→ YOUR INSTRUCTIONS
Each line that contains the word "strands" is to be copied from the records below.

(Extracted data entries)
════════════════════

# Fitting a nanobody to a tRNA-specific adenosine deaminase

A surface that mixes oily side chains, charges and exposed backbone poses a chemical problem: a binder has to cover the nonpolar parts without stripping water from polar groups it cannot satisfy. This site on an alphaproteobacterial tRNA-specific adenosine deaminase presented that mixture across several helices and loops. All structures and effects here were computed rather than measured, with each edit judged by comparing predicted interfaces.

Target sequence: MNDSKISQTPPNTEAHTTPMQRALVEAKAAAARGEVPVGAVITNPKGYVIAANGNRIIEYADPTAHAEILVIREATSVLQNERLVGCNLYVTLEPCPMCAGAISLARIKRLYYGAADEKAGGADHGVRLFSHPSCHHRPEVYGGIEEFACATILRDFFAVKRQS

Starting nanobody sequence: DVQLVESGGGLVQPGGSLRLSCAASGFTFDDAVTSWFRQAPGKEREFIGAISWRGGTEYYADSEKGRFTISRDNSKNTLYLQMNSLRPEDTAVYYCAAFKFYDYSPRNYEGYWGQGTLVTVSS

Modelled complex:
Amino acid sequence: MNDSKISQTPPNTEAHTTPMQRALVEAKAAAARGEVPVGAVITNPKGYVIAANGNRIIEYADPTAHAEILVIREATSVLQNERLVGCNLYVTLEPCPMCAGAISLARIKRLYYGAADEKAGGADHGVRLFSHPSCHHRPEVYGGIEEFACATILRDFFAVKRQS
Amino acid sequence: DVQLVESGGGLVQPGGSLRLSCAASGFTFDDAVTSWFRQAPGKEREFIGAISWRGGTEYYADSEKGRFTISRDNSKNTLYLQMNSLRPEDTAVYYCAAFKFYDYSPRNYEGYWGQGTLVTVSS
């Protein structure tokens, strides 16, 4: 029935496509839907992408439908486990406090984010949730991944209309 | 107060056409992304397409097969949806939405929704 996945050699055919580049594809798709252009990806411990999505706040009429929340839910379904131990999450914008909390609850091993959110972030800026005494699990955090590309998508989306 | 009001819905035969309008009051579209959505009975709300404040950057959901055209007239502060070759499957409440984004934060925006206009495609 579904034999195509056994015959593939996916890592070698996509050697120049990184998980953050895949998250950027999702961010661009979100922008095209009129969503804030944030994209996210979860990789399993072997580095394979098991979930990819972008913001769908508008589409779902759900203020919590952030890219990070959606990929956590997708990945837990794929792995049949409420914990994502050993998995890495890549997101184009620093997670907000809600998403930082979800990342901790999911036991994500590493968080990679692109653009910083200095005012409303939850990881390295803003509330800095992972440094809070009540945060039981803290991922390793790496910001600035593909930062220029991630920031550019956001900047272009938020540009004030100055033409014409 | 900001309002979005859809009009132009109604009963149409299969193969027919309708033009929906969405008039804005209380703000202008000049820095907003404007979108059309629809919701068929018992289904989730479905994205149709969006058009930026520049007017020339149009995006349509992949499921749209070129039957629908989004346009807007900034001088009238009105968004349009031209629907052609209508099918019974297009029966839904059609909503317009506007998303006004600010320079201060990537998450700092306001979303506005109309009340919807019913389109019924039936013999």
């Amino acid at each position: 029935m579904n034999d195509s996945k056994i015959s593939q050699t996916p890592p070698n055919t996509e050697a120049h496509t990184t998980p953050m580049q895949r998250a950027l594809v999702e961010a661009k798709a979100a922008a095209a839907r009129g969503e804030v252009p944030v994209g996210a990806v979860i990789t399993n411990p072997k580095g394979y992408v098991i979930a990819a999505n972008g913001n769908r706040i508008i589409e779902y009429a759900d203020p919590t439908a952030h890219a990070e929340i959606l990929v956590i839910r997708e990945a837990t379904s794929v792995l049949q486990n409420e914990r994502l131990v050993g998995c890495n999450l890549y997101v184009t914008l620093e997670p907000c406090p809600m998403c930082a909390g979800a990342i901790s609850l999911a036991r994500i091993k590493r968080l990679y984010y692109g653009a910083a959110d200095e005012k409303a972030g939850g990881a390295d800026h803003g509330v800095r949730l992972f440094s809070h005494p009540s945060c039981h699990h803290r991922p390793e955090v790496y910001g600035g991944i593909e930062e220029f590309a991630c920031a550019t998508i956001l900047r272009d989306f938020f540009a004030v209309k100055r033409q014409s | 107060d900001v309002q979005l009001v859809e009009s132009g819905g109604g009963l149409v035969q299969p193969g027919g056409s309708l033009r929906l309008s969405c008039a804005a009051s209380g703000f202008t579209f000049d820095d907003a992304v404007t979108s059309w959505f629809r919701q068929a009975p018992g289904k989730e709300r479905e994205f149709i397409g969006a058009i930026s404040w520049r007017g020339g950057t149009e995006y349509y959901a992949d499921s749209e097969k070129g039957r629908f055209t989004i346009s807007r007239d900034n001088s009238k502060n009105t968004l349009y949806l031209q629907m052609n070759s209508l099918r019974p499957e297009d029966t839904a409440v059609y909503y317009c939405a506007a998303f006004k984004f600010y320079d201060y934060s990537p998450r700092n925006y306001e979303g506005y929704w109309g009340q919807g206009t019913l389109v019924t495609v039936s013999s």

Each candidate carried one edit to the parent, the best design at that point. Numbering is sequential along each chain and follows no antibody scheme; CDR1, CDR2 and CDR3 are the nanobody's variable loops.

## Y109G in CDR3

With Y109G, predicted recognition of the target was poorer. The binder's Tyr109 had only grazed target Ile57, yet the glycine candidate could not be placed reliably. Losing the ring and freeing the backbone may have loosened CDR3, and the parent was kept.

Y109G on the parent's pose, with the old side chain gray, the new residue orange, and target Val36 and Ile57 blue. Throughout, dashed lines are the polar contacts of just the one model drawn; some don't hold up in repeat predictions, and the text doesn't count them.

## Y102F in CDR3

════════════════════

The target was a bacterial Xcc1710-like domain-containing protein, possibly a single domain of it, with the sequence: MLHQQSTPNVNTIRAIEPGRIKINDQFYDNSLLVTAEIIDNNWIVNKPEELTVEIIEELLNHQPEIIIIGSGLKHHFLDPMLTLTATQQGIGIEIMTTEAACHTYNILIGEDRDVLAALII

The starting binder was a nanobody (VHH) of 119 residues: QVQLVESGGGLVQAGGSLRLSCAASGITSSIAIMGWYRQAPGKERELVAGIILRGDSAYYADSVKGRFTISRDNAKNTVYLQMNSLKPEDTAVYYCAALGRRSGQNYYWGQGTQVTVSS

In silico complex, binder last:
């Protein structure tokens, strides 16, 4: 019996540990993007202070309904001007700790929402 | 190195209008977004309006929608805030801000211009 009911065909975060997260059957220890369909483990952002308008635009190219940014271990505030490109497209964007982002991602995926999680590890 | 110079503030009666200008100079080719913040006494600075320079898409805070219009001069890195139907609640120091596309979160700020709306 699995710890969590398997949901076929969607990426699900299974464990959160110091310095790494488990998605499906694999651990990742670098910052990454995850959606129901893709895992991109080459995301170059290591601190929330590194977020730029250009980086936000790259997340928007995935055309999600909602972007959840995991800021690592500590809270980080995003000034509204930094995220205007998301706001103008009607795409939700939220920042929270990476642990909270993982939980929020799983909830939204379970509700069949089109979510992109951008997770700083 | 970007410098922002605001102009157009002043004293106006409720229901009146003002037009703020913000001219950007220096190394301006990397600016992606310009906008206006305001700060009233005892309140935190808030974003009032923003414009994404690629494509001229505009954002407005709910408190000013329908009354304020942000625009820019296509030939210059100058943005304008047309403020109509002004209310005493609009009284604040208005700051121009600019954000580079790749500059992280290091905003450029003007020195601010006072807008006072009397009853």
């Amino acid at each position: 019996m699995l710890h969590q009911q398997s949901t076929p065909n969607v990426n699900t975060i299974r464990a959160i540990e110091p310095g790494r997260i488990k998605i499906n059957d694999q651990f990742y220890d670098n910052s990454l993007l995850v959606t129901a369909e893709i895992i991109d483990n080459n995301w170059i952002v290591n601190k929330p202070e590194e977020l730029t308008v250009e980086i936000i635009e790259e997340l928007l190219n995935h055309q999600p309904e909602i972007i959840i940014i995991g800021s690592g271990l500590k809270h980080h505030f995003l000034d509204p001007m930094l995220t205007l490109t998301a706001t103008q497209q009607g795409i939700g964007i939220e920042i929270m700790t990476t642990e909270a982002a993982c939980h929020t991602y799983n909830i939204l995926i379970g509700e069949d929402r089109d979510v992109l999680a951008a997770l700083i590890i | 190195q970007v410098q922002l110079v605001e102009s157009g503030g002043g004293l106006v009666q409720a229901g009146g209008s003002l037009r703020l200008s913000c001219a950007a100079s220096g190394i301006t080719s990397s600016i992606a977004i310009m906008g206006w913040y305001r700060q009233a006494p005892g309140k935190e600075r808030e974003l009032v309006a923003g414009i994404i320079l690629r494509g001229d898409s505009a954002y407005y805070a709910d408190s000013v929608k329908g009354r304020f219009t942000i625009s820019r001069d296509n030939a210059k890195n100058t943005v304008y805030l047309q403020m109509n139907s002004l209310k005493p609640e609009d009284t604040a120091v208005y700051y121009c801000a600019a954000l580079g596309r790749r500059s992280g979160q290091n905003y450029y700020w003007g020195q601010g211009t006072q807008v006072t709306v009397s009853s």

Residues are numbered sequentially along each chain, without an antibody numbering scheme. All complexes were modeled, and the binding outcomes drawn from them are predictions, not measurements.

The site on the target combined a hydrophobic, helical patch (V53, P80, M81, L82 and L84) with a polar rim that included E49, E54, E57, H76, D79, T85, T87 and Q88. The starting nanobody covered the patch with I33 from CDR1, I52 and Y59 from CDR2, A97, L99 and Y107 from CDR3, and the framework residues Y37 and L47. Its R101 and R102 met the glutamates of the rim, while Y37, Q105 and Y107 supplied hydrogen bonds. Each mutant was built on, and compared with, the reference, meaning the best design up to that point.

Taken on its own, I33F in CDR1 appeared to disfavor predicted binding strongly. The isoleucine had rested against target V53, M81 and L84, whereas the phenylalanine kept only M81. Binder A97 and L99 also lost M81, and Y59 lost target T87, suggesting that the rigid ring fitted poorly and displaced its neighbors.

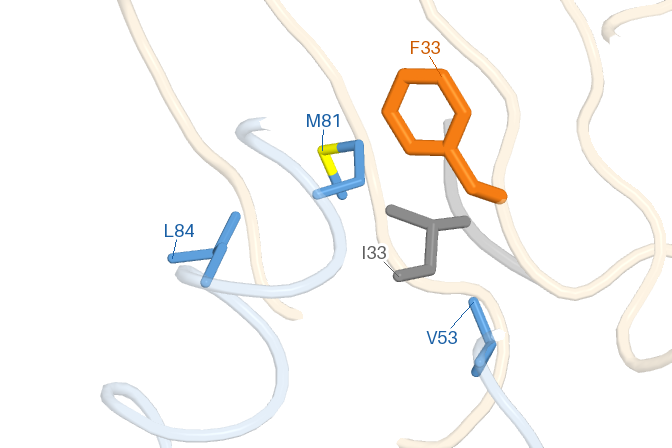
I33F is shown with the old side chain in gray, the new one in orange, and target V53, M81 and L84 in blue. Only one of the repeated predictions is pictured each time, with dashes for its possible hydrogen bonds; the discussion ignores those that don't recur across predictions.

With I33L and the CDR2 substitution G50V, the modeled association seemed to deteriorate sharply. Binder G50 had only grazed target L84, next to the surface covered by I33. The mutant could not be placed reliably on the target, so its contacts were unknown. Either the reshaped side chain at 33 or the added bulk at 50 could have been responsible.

════════════════════

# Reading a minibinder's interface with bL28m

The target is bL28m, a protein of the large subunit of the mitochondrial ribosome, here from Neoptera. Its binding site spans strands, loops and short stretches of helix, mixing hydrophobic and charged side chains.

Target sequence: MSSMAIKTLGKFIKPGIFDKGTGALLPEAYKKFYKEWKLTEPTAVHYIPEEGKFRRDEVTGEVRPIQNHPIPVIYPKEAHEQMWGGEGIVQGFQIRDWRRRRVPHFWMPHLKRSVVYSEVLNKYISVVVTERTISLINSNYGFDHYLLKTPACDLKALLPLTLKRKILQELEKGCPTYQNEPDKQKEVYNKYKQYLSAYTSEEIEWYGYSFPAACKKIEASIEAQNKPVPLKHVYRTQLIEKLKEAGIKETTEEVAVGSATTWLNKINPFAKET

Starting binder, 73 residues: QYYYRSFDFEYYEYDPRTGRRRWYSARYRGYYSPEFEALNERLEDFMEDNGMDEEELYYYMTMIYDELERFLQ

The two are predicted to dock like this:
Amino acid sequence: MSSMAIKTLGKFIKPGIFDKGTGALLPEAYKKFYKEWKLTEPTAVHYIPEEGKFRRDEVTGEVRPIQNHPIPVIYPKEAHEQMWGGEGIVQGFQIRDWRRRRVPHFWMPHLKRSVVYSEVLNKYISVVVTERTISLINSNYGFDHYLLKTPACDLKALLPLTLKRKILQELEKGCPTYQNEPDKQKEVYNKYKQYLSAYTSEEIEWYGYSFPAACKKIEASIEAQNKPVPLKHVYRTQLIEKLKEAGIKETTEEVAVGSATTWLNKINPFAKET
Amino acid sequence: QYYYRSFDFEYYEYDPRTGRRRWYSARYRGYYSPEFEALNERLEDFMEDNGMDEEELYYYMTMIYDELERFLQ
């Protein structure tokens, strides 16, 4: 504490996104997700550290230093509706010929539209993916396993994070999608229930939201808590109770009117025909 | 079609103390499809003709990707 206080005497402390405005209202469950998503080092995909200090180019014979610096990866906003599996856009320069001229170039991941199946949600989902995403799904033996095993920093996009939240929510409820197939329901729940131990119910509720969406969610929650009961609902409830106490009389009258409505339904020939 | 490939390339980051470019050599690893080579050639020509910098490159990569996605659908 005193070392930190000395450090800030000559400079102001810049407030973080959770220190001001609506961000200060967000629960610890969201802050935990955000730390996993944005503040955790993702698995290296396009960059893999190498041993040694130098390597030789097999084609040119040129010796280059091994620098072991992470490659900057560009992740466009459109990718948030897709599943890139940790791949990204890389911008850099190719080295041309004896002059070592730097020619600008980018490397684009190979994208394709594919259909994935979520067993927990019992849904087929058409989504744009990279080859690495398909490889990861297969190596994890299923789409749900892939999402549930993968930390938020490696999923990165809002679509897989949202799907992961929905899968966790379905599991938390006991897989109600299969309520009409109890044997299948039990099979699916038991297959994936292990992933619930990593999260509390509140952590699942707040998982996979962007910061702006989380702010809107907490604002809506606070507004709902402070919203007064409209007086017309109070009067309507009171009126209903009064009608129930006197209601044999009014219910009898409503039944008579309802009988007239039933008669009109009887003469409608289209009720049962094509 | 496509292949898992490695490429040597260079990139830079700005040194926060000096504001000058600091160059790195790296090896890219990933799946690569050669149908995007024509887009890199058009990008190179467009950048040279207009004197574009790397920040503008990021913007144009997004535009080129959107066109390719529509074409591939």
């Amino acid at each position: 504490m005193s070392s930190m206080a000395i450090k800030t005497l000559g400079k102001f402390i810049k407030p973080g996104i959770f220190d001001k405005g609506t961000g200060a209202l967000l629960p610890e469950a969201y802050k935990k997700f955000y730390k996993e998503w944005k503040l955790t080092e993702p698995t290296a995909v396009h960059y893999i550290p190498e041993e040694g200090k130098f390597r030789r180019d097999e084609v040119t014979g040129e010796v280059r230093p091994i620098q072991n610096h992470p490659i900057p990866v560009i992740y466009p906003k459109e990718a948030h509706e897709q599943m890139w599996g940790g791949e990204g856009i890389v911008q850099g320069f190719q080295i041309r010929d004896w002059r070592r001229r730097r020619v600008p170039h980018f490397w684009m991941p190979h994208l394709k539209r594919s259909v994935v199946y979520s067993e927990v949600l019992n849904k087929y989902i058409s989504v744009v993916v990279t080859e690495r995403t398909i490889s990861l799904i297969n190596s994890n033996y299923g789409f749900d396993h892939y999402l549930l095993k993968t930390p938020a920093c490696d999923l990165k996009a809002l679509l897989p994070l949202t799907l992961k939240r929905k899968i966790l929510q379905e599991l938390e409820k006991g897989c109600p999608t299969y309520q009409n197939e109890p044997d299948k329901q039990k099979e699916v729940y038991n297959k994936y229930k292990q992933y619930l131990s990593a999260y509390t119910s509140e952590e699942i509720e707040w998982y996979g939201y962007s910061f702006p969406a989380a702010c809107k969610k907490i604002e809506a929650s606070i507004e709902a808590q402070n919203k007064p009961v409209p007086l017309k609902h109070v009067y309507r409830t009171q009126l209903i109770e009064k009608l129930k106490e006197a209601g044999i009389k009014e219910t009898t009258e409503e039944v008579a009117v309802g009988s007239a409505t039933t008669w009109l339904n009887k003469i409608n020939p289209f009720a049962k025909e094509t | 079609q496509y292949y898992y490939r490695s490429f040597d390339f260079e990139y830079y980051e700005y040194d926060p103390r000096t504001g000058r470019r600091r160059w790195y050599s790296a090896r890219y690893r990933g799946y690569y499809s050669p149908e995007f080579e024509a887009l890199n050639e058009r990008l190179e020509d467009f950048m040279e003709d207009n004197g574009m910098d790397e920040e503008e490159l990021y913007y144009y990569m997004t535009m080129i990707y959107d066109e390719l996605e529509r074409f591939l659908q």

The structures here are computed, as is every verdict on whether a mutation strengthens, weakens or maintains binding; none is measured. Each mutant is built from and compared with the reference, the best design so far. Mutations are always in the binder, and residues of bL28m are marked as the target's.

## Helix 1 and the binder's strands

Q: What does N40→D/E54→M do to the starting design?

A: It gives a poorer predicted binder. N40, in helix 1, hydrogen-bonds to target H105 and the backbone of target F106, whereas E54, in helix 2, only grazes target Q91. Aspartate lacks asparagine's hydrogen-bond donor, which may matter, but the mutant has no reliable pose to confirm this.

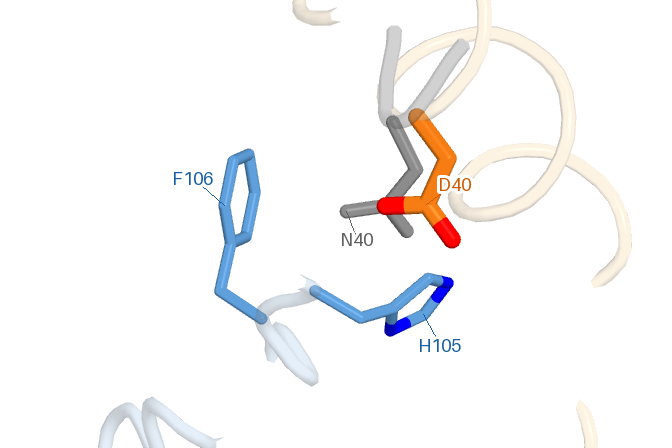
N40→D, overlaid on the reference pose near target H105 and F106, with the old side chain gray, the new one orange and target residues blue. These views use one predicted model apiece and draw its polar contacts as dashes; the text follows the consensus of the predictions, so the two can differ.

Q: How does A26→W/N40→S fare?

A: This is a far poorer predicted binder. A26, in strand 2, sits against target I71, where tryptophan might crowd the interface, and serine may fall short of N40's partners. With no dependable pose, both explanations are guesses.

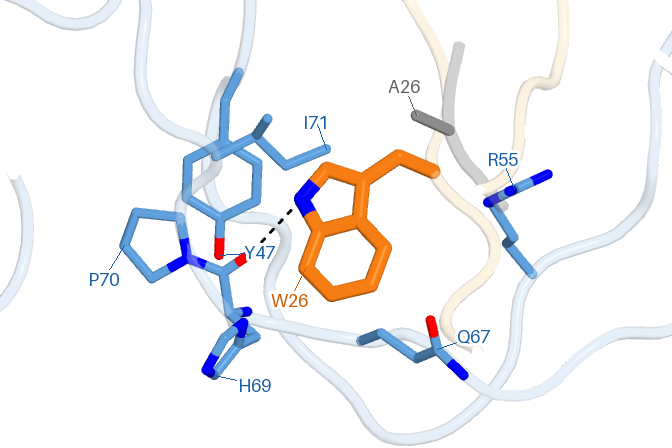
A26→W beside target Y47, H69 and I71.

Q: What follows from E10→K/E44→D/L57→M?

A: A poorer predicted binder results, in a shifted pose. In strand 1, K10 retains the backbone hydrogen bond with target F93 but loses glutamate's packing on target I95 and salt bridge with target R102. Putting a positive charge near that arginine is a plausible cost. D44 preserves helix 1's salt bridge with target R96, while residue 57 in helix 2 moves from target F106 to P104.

════════════════════

→ EXERCISE OUTPUT
The target is bL28m, a protein of the large subunit of the mitochondrial ribosome, here from Neoptera. Its binding site spans strands, loops and short stretches of helix, mixing hydrophobic and charged side chains.
## Helix 1 and the binder's strands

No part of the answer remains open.